In a statement explaining the absence of white guys in the video, Rob Bliss of Rob Bliss Creative, the firm that partnered with Hollaback on the video, said, "We got a fair amount of white guys, but for whatever reason, a lot of what they said was in passing or off camera." I'd bet this is because, as Bliss gets at in his quote, white men, on average, don't catcall in the same way that men of colour do-and oftentimes, as I've learned, they don't do it at all.
That, of course, is not to say that white men don't have their own predatory nature-one that is expressed in ways unique to their privilege. As we know from countless court cases, it's not that white men don't hassle women (or rich white men, as Joyce Carol Oates implied this week in a tone-deaf tweet), it's that they do it in a different way.

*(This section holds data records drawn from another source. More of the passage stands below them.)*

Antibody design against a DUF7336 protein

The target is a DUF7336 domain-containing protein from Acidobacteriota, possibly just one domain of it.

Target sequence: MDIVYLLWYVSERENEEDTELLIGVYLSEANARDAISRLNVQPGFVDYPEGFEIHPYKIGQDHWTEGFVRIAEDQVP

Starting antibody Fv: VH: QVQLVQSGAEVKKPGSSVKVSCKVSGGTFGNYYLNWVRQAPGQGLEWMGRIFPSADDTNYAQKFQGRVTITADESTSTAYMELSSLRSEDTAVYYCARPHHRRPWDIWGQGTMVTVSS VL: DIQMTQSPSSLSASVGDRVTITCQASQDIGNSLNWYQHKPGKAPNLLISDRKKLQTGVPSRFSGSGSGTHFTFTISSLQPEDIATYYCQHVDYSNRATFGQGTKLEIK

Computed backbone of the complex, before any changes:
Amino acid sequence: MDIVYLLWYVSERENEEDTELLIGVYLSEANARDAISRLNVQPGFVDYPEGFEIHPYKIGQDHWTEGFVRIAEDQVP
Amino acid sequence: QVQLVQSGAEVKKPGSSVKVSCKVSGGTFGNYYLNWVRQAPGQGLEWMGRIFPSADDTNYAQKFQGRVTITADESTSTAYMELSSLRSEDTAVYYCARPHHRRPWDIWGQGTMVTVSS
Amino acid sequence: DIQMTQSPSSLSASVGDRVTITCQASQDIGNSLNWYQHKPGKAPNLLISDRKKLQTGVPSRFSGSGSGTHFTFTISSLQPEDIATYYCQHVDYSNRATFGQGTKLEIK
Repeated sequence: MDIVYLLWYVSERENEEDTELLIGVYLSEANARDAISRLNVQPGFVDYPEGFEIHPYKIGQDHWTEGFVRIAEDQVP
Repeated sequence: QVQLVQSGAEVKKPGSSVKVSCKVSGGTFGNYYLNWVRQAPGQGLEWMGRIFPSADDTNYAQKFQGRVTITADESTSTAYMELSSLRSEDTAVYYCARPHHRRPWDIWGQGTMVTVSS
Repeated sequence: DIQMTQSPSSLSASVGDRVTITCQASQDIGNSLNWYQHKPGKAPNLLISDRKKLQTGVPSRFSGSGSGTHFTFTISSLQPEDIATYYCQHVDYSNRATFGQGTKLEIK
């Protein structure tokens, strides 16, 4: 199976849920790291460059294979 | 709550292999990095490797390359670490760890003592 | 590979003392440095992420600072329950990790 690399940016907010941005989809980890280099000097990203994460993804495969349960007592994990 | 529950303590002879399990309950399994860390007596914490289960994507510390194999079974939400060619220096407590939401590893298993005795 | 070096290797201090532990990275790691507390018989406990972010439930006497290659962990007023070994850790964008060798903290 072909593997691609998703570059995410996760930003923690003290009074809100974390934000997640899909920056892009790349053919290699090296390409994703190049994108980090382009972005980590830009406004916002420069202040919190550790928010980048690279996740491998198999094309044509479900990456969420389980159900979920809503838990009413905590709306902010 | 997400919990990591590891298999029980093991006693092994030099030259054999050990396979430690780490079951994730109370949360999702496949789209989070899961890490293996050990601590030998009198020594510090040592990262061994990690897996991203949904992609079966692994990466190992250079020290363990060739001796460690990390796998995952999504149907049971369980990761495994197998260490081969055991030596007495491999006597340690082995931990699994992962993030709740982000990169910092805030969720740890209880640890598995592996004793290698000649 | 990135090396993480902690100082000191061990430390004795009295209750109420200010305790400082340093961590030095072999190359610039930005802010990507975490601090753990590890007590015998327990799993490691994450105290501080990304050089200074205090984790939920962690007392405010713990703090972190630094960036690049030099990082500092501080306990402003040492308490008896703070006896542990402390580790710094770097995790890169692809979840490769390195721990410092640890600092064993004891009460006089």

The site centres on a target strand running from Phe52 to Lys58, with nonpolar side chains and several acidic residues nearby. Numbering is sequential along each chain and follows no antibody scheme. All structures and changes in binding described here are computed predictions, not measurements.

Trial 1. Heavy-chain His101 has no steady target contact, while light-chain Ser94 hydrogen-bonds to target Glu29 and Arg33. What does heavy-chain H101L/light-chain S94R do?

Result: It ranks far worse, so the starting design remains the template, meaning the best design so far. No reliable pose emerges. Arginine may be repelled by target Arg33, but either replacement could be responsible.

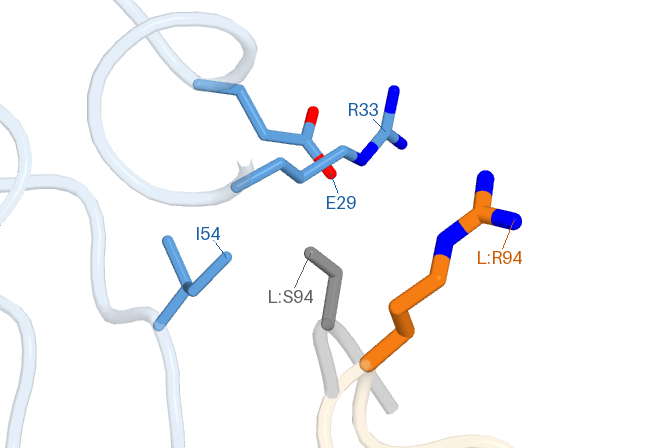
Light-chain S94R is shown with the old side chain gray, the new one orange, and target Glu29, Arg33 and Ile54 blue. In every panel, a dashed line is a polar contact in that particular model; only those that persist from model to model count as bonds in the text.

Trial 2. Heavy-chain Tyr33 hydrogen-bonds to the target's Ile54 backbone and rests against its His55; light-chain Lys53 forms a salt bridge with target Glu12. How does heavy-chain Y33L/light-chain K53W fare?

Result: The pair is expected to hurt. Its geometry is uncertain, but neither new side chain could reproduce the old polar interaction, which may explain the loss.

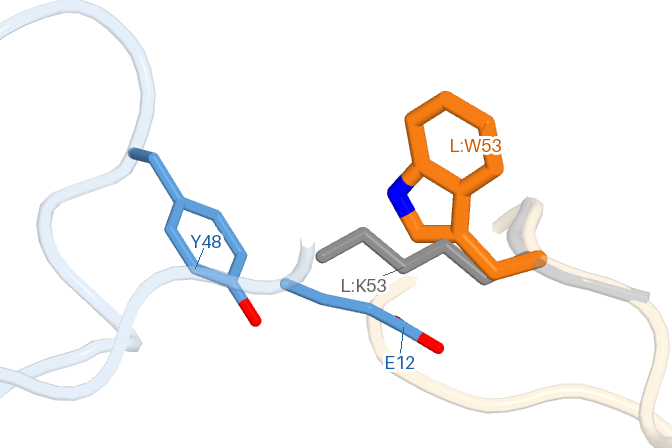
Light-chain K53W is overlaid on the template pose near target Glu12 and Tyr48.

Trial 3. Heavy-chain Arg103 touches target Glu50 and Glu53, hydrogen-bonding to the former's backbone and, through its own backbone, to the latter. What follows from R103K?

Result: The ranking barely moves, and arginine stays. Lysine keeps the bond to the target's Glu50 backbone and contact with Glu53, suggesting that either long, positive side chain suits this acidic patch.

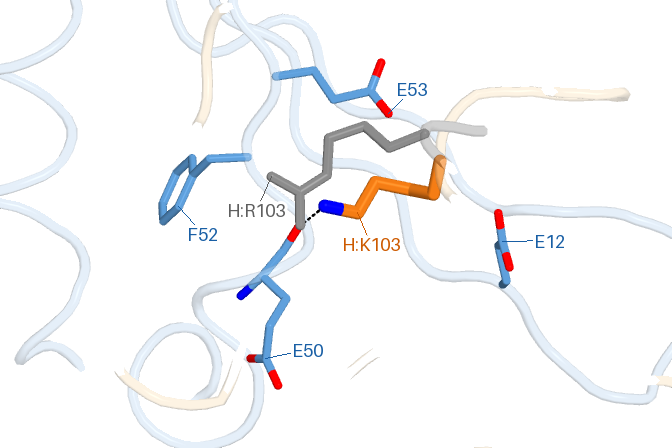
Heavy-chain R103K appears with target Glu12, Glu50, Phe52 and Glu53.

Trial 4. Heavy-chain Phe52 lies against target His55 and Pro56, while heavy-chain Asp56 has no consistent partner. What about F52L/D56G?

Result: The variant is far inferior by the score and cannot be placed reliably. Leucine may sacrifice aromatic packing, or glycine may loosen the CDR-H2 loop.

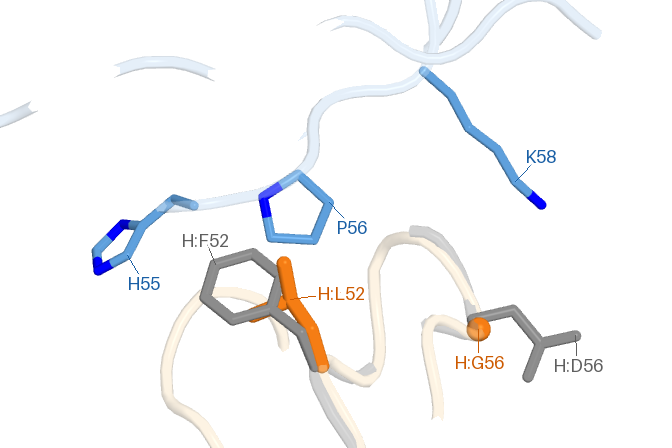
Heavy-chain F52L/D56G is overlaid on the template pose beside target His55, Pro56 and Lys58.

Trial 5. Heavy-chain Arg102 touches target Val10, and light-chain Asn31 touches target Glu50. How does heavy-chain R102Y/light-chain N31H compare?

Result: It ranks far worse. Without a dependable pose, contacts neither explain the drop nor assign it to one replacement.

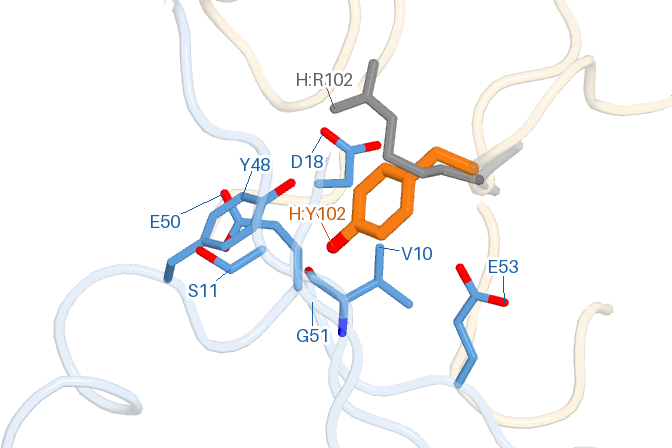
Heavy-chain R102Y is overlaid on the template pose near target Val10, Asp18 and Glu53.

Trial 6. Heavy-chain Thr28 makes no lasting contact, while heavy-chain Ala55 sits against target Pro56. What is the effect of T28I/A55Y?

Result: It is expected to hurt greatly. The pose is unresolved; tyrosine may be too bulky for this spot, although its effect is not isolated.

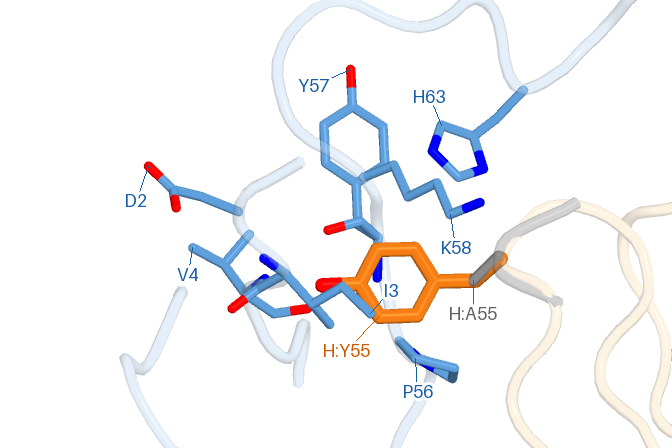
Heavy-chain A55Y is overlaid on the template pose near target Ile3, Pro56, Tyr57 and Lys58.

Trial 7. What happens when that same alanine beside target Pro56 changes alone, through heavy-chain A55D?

For all men, harassment of women has more to do with establishing power than it does sexual interest; they do it to control space, both public (the very street you both walk on) and personal (a woman's self-set boundaries). Men of colour catcall vocally and visibly on the sidewalk because they have to-not that there's ever excuse for harassment. They need the "Sexy!" and "Smile!" to create the illusion of dominance in shared public spaces that social constructs and institutional racism have never afforded them control over.
White men, on the other hand, have no use for that sort of catcalling. They marked their territory centuries ago. So, instead, their sexual harassment is less invasive ("in passing," as Bliss puts it) and harder to recognize-even when it's staring you in the face. They do it in bars, at parties, on the frat row at your local college campus, in boardrooms, and other places men of colour are never privy to, at least not in positions of power. As a biracial woman of colour who, despite being half-white, likely "reads" black to many people, I've walked into parties thrown by traditionally white fraternities and bars with a diverse crowd, and white guys have gawked at me ever so slightly, engaging with me as they would an exotic animal at a zoo. Particularly when I'm in a group with other women of colour, they circle us, giving off cues to dance in a way that suggests it's nothing more than a social experiment for them; it's as if they're wondering, "what's it really like to dance with a black girl?" And white men harass, sometimes most crudely, online-particularly, as I've experienced, when approaching women of colour.